*Directions*
For each line of the data below that holds "SEHRRQALRDFLDYLRRLIASFREMLREHAEKFRAAGGKSGAVIAELRRKLISDIEMYIRLYRSQRRQFLERIAQ", copy the line.

*Saved entries*

┄┄┄┄┄┄┄┄┄┄┄┄┄┄┄┄┄┄┄┄

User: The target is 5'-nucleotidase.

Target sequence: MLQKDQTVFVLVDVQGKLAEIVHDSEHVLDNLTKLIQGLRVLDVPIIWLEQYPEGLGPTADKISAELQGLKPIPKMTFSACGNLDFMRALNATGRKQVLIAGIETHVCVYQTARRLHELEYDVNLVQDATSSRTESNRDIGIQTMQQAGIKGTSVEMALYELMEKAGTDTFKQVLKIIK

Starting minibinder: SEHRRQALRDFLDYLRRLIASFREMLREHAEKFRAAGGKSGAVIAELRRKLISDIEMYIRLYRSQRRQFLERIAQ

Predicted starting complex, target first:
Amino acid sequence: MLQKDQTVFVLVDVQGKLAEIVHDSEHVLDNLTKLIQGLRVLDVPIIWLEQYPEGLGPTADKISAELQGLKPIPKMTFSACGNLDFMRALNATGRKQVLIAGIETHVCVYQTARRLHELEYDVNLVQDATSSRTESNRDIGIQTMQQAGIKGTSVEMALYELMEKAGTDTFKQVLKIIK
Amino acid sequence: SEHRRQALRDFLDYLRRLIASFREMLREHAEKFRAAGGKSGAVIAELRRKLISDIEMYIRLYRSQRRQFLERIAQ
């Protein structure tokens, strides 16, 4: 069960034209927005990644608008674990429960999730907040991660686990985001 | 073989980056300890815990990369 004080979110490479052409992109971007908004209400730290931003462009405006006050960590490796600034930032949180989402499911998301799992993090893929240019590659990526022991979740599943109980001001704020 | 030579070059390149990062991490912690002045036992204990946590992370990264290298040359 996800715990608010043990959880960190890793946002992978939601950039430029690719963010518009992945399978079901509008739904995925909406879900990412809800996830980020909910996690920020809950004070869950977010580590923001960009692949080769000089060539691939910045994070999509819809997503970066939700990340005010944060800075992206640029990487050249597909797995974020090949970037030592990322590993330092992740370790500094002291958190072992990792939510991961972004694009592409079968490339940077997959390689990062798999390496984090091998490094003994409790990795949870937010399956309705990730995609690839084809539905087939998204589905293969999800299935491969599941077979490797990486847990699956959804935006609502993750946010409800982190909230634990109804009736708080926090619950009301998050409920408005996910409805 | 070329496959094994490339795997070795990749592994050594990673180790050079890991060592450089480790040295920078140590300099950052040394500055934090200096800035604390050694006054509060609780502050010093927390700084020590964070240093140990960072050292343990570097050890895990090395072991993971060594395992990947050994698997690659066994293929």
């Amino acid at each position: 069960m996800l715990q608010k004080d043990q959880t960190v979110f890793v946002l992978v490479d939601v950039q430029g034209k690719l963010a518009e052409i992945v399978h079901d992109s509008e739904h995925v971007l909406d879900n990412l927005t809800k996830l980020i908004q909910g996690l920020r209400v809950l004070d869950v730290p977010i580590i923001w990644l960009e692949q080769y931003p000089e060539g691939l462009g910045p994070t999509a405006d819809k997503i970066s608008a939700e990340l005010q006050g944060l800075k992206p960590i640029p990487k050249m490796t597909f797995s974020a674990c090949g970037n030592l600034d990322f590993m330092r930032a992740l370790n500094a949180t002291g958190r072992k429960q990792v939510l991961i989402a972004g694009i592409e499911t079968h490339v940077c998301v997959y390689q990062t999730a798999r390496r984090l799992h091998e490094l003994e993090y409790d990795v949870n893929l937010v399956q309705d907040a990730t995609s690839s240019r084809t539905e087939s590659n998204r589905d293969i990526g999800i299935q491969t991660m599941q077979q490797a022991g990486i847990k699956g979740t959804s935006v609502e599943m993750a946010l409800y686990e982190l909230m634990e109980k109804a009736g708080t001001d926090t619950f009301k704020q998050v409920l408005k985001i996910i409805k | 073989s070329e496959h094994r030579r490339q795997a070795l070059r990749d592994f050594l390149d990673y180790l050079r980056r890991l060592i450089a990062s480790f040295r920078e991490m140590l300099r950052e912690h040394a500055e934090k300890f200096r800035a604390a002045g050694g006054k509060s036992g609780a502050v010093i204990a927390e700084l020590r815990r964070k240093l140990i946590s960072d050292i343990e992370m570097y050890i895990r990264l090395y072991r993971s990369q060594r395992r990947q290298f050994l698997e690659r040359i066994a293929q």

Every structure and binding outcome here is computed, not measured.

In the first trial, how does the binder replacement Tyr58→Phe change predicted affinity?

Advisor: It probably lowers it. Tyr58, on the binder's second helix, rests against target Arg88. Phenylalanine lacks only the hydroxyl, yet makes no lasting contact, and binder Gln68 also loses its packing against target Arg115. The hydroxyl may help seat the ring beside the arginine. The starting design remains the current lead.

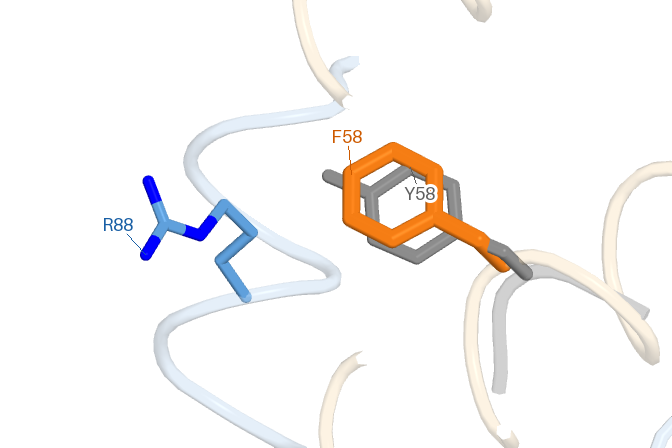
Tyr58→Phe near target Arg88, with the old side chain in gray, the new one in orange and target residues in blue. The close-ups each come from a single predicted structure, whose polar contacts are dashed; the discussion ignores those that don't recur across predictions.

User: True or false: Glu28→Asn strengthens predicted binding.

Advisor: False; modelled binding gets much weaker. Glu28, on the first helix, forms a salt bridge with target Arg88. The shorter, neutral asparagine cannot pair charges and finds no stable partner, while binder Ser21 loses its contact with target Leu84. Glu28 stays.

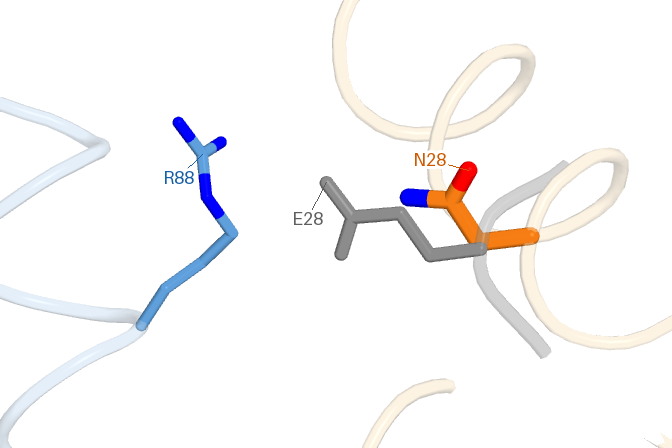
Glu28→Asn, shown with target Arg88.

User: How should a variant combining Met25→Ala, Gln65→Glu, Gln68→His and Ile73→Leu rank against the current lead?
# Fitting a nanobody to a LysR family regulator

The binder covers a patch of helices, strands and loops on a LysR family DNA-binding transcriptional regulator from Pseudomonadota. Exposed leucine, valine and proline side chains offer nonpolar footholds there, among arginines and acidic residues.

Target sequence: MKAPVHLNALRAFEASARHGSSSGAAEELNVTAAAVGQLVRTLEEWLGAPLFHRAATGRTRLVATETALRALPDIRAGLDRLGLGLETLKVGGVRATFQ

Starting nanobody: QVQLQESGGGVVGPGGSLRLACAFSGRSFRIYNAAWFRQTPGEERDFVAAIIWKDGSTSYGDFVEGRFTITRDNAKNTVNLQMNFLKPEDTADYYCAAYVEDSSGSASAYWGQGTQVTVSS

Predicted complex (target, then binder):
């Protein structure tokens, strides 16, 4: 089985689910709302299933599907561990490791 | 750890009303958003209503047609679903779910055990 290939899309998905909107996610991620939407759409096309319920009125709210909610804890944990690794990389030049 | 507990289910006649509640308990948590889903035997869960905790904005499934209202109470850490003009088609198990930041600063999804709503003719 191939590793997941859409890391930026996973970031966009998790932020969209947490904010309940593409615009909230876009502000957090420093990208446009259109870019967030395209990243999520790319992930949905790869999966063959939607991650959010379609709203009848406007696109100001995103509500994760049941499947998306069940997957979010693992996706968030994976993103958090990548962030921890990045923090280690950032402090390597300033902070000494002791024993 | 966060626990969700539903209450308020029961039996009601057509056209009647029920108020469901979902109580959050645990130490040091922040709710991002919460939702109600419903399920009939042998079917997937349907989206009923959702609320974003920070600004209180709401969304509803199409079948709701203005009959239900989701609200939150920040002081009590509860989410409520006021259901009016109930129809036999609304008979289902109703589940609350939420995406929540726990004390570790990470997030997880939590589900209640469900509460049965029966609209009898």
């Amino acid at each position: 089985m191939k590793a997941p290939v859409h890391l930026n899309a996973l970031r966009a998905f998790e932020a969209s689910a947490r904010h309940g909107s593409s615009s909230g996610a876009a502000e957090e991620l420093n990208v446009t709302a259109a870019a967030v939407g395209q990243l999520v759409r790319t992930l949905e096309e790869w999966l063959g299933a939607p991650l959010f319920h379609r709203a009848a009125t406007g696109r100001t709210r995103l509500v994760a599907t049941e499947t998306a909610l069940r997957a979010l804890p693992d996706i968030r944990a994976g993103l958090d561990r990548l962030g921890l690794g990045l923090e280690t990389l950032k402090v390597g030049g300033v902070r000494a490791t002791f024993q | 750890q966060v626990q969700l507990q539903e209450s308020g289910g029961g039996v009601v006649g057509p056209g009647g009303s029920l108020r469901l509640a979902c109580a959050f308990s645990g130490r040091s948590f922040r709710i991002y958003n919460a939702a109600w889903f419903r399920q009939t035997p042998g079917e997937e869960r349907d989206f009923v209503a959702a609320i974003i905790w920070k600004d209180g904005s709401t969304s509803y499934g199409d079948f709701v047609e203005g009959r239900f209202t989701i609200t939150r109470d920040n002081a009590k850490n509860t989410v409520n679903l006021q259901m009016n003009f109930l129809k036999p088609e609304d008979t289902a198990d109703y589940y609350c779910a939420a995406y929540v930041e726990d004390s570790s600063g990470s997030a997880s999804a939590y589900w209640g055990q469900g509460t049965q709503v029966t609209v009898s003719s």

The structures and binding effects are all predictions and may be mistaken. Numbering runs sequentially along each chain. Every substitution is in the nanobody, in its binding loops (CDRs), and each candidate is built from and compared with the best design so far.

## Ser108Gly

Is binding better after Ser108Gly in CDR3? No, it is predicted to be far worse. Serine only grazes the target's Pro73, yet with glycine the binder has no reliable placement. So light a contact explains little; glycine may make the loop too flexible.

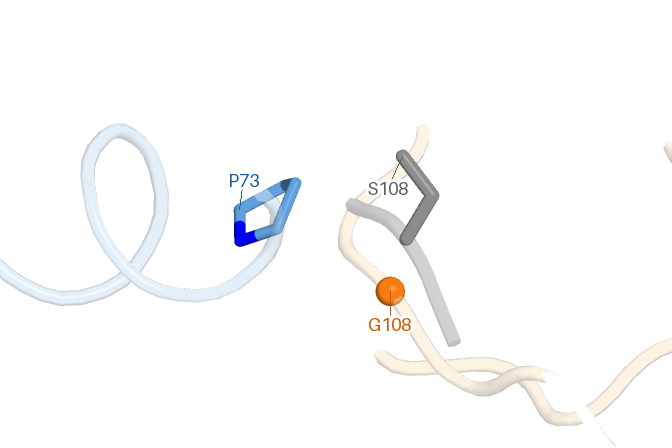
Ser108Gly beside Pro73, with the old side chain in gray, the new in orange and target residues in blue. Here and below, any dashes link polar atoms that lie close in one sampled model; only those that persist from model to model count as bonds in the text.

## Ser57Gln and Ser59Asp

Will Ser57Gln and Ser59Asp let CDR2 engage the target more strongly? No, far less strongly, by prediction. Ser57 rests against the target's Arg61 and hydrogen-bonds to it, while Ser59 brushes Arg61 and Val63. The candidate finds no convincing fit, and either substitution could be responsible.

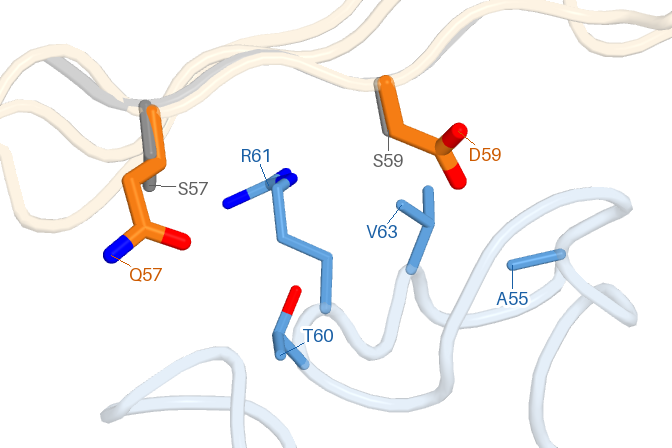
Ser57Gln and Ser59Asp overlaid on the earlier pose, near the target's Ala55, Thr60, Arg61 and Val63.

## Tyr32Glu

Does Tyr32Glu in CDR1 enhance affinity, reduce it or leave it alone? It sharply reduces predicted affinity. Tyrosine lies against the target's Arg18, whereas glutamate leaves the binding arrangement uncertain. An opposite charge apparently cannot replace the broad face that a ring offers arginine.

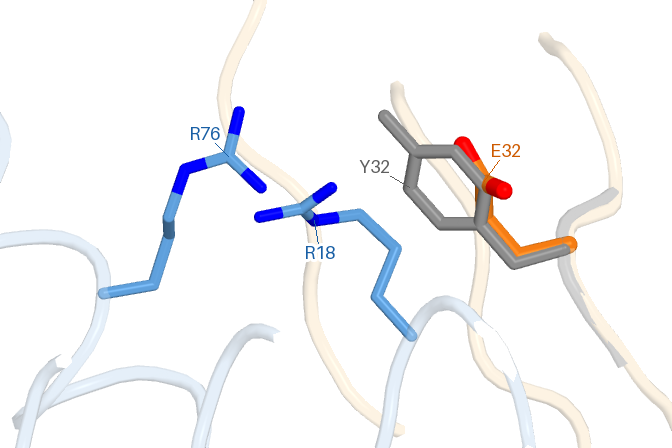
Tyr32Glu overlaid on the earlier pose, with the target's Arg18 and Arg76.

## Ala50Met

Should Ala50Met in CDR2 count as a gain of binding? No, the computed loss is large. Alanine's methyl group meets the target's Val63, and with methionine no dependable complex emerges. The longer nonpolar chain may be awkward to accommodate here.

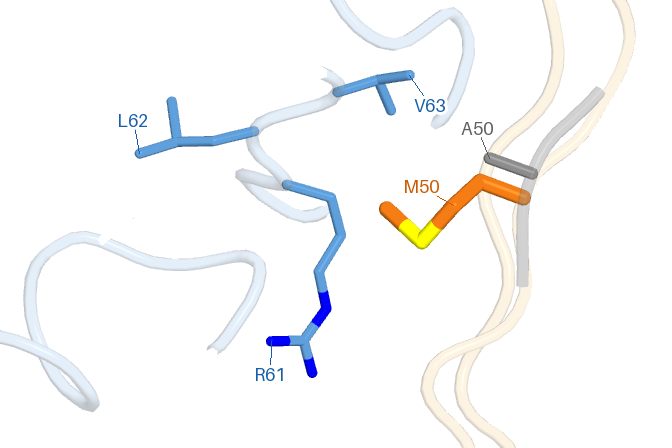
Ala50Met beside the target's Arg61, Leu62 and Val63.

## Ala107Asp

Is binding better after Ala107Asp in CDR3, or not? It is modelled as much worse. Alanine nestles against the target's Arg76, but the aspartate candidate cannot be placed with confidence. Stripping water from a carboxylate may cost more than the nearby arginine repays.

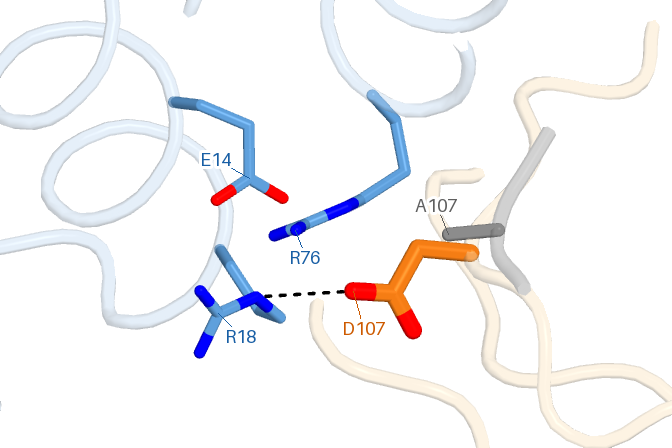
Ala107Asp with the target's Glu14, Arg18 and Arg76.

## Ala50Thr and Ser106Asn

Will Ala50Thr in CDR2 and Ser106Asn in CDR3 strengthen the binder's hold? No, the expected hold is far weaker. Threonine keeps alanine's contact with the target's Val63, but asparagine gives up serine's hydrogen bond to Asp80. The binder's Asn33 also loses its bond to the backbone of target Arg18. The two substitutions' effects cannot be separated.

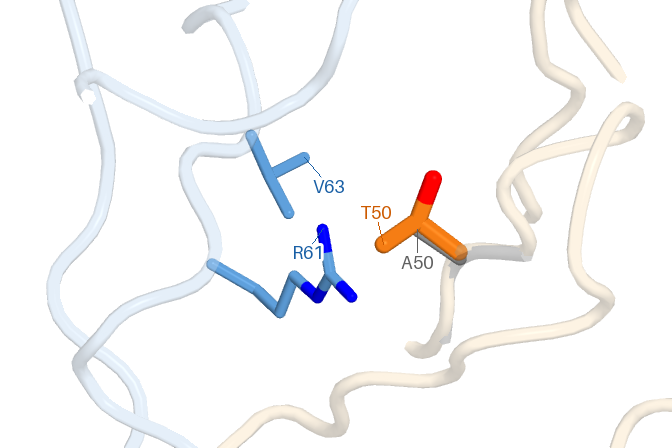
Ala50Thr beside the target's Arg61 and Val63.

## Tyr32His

┄┄┄┄┄┄┄┄┄┄┄┄┄┄┄┄┄┄┄┄

*Exercise result*
Starting minibinder: SEHRRQALRDFLDYLRRLIASFREMLREHAEKFRAAGGKSGAVIAELRRKLISDIEMYIRLYRSQRRQFLERIAQ
Amino acid sequence: SEHRRQALRDFLDYLRRLIASFREMLREHAEKFRAAGGKSGAVIAELRRKLISDIEMYIRLYRSQRRQFLERIAQ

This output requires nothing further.